When you are a $10 billion entity like the NFL, you don’t deign to merely move, relocate or transfer your events.
You “re-imagine” them.
And Wednesday that’s what the NFL said it was doing with the Pro Bowl in Orlando, Fla.
Commissioner Roger Goodell said, “We are excited to re-imagine the Pro Bowl experience for both fans and players and to celebrate the game of football at all levels.”
However, if you are in Hawaii, where the annual all-star game has spent 35 of the last 37 years, you shouldn’t “re-imagine” the tide bringing Pro Bowl back to these shores.
This isn’t a dalliance as in 2010, when the game was played in South Florida, or 2015 when it was parked in Glendale, Ariz., each time returning to Aloha Stadium.
This is divide-up-the-dishes and blankets and move on time. And the NFL has, going 4,737 miles as executive jet flies and awarding Orlando a two-year commitment with an option for a third.
“For us, Orlando is the new home of the Pro Bowl,” Peter O’Reilly, NFL senior vice president for events, grandly proclaimed at Wednesday’s press conference.
The NFL invoked the opt-out clause on its contract with the Hawaii Tourism Authority for 2017 and was out of town nearly as fast as Troy Aikman disappeared in the midst of the 1993 Pro Bowl.
The NFL did leave a parting note on the table and $100,000 in grants to Hawaii non-profits in each of the next three years.
Of course, there was a time when the NFL pledged its heart to Hawaii, too. It was 1987 and then-NFL Commissioner Pete Rozelle, thrilled at the home the once destitute game had found here, declared the Pro Bowl would remain in Hawaii, “until they kick us out.”

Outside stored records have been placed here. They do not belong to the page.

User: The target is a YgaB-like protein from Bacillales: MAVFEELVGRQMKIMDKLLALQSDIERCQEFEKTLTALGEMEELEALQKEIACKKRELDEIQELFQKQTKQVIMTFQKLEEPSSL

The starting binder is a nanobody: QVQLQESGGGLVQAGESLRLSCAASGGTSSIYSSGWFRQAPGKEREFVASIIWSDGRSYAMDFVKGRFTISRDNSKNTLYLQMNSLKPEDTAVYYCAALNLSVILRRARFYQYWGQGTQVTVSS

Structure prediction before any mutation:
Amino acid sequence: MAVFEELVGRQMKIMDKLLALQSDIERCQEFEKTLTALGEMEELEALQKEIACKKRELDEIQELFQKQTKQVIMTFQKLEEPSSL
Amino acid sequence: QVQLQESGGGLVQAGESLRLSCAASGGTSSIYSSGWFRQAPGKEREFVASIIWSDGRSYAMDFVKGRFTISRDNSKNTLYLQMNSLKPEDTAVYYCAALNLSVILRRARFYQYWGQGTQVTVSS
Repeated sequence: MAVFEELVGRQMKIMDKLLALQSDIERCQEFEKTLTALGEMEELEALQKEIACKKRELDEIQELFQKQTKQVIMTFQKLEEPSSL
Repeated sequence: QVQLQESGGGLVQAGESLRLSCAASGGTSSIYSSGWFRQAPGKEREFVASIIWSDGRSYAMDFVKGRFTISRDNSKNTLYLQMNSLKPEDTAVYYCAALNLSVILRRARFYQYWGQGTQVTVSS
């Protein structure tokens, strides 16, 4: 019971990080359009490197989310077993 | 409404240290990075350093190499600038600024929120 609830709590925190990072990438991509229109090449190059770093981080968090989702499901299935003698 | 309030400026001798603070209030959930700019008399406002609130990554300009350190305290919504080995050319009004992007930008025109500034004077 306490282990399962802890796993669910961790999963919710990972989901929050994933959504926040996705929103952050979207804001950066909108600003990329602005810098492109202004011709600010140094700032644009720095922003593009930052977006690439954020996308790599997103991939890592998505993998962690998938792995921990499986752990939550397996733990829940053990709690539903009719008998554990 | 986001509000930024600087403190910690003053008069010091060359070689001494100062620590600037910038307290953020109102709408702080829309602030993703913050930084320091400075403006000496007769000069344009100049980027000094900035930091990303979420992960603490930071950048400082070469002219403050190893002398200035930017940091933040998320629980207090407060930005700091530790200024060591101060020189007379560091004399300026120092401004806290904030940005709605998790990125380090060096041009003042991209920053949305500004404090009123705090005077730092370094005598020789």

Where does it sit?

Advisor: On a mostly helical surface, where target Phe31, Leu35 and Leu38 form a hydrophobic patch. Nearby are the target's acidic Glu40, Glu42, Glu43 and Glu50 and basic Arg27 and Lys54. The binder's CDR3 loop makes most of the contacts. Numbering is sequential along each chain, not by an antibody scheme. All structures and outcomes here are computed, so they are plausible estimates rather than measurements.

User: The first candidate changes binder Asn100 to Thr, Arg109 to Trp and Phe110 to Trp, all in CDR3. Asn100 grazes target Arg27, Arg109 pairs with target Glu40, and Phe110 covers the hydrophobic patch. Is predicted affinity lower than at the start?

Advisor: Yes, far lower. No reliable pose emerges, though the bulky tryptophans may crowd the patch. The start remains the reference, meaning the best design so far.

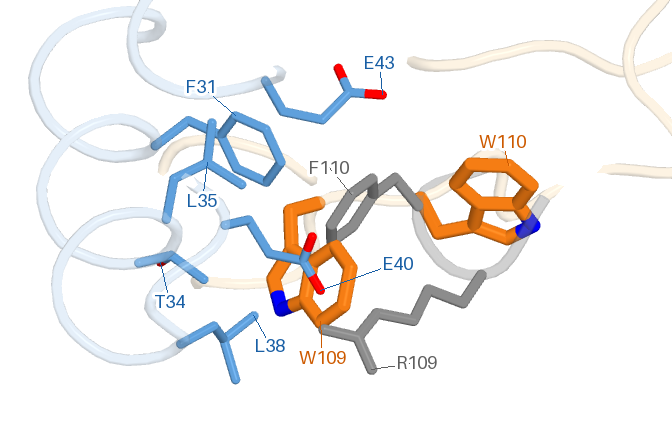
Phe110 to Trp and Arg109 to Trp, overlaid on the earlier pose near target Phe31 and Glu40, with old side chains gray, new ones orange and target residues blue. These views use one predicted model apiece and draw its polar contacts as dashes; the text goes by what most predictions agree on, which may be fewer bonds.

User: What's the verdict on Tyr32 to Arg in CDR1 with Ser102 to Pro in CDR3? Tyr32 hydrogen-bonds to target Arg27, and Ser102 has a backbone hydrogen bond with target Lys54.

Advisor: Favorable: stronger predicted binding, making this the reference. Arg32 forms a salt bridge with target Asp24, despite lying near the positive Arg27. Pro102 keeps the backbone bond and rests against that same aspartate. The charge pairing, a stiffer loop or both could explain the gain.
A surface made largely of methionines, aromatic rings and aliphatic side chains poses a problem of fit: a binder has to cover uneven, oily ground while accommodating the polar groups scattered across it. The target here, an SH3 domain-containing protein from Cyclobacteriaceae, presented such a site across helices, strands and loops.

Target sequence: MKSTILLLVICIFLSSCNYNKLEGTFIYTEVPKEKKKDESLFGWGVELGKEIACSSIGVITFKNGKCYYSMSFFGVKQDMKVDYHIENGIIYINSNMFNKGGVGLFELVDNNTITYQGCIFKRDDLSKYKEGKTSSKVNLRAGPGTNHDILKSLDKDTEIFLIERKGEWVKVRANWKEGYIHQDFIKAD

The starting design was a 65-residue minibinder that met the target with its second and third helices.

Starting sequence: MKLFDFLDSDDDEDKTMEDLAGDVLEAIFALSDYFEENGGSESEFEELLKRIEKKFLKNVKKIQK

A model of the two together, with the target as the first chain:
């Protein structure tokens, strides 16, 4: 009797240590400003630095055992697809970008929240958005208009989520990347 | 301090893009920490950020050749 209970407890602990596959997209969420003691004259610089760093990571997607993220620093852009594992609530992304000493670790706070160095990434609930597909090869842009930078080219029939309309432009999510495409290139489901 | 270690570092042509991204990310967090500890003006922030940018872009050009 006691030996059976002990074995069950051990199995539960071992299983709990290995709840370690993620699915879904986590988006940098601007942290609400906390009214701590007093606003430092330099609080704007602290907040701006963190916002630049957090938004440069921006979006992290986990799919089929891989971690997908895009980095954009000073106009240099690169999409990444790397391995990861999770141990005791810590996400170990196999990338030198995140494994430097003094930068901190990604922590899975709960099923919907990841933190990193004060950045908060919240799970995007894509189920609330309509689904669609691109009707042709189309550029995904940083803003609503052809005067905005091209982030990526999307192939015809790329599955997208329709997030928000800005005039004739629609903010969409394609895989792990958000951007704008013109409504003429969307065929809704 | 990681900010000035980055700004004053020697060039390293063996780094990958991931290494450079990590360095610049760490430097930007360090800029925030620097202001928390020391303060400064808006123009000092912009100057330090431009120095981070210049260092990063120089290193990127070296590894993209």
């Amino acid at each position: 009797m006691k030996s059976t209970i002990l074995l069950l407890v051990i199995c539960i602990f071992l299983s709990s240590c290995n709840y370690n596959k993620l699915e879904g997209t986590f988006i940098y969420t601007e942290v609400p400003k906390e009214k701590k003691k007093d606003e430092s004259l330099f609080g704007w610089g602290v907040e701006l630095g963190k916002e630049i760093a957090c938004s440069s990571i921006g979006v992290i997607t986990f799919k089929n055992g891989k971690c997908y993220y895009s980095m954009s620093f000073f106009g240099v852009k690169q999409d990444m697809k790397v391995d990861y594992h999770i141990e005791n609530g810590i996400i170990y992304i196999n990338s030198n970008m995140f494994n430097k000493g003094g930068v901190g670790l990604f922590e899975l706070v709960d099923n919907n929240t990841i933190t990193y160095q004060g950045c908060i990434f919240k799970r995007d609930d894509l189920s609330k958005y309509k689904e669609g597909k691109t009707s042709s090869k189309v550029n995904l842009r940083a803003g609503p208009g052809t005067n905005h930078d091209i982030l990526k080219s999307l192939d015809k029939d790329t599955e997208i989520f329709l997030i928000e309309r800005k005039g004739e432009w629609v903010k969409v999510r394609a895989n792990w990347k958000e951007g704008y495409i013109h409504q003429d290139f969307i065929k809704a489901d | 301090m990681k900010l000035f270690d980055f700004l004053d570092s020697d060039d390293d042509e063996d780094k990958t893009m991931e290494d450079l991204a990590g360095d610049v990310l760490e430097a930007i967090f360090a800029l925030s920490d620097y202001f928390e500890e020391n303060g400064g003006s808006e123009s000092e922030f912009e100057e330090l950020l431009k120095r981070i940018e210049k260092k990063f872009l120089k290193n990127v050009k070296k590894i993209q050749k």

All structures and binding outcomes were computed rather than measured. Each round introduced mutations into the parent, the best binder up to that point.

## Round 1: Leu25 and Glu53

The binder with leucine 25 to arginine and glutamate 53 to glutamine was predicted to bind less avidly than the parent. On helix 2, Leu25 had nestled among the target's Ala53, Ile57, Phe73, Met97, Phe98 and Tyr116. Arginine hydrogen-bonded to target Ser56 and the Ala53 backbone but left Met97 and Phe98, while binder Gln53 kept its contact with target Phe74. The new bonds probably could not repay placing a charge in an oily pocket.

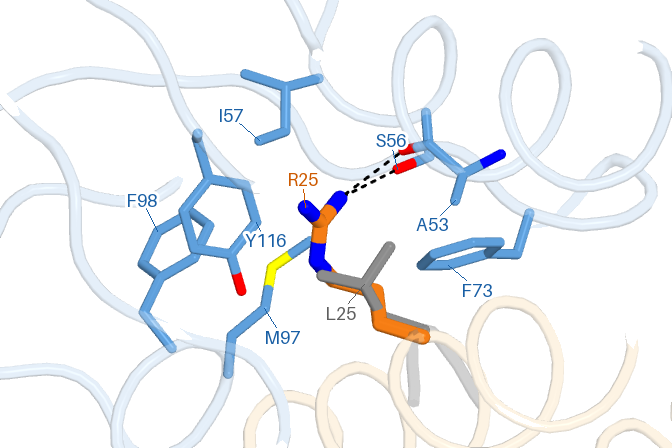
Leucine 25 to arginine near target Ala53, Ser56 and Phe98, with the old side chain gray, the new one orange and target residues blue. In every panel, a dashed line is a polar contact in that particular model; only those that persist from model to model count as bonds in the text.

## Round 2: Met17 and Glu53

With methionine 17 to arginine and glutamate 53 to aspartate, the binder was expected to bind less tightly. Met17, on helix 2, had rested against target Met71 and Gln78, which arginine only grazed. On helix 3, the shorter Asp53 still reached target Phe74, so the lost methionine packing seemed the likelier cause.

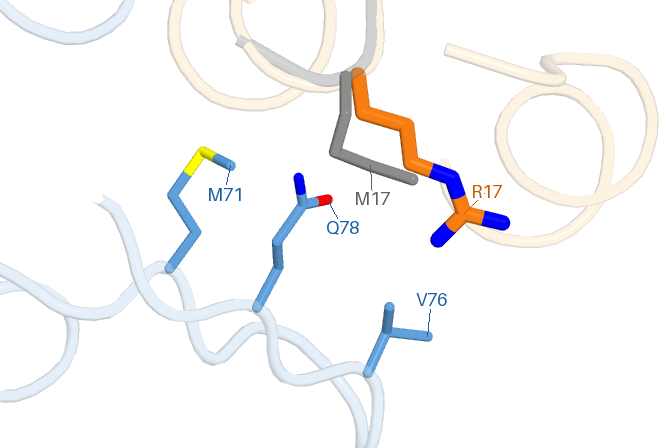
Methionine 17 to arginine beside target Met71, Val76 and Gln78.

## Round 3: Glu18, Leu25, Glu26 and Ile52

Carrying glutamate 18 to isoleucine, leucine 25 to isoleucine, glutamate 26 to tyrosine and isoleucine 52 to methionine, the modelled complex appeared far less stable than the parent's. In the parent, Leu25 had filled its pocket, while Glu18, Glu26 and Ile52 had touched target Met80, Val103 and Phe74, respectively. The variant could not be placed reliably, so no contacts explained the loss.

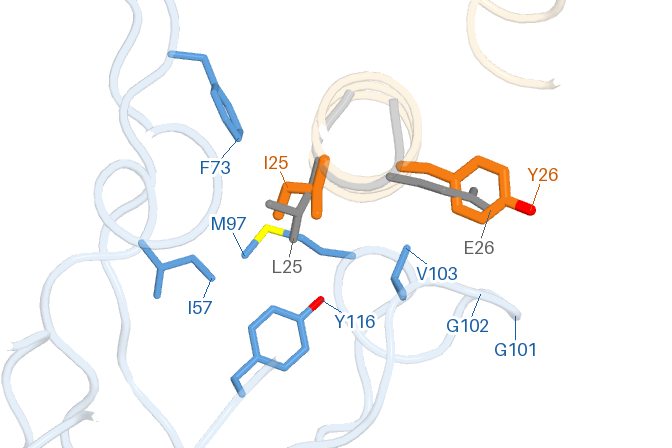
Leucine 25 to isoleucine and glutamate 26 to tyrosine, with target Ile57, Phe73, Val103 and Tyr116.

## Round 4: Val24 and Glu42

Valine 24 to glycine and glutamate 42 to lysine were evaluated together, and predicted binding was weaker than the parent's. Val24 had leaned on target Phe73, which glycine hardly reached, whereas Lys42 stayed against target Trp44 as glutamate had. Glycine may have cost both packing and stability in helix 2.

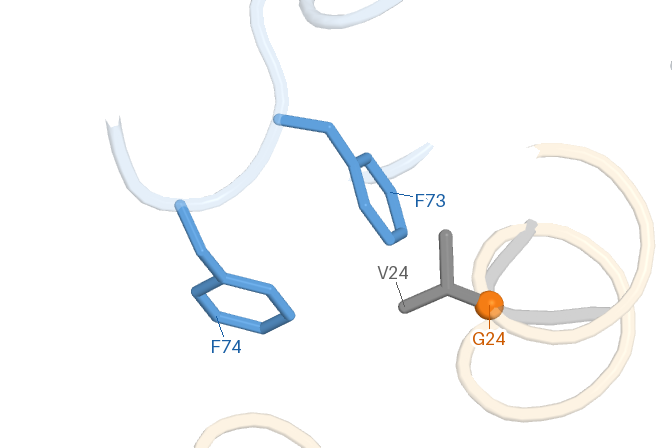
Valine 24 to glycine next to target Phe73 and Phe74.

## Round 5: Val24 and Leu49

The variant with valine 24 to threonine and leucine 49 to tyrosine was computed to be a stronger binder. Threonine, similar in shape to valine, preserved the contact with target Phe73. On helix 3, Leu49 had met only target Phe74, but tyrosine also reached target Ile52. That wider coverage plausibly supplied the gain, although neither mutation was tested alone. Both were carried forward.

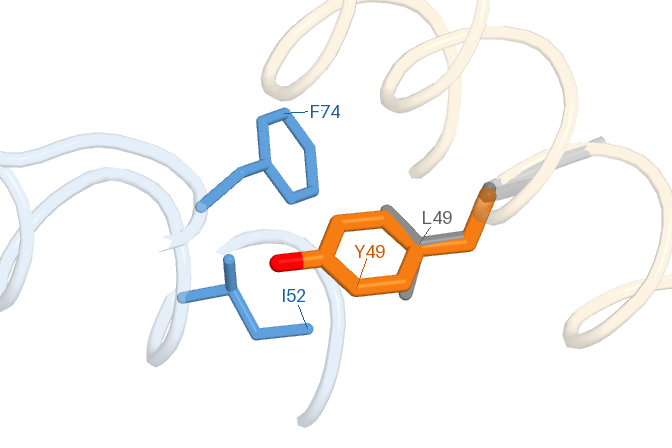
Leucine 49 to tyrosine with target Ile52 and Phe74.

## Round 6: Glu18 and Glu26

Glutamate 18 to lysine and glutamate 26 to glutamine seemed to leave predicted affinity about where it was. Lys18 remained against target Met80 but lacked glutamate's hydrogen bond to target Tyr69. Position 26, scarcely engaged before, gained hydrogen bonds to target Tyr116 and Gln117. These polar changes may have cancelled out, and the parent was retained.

That was after the state had opened its arms to a game that had been bounced around seven NFL cities in as many years, each place locking the door after it.
Instead of giving the wandering event a peaceful place to expire out of sight and out of mind, Hawaii’s passion for pro football actually brought it back to life.
Players and their families found Hawaii preferable to January visits to Kansas City, Irving, Texas, and other previous sites and it looked good on TV.
Some here came to think of Hawaii as the unofficial 33rd NFL franchise and many dared to dream there might be a preseason NFL game in it for the state as a “mahalo.”
But the only NFL preseason game played here was San Diego and San Francisco in 1976, four years before the Pro Bowl’s arrival. It was an occasion also memorable for the worst traffic snarl in Aloha Stadium history — until this year.
Now it is Orlando that seeks to save the anachronism that is the Pro Bowl while basking in a sliver of the NFL spotlight. Orlando announces itself as the largest U.S. TV market without an NFL franchise and has visions and resources of doing something about it. Wednesday the NFL bestowed a preseason game, Miami vs. Atlanta, on it for August.
Between $207 million in renovations to the Citrus Bowl, the backing of Disney and ESPN and aggressive tourism entities, Orlando managed, with reportedly half the cash, to appeal to the NFL’s “re-imagination.”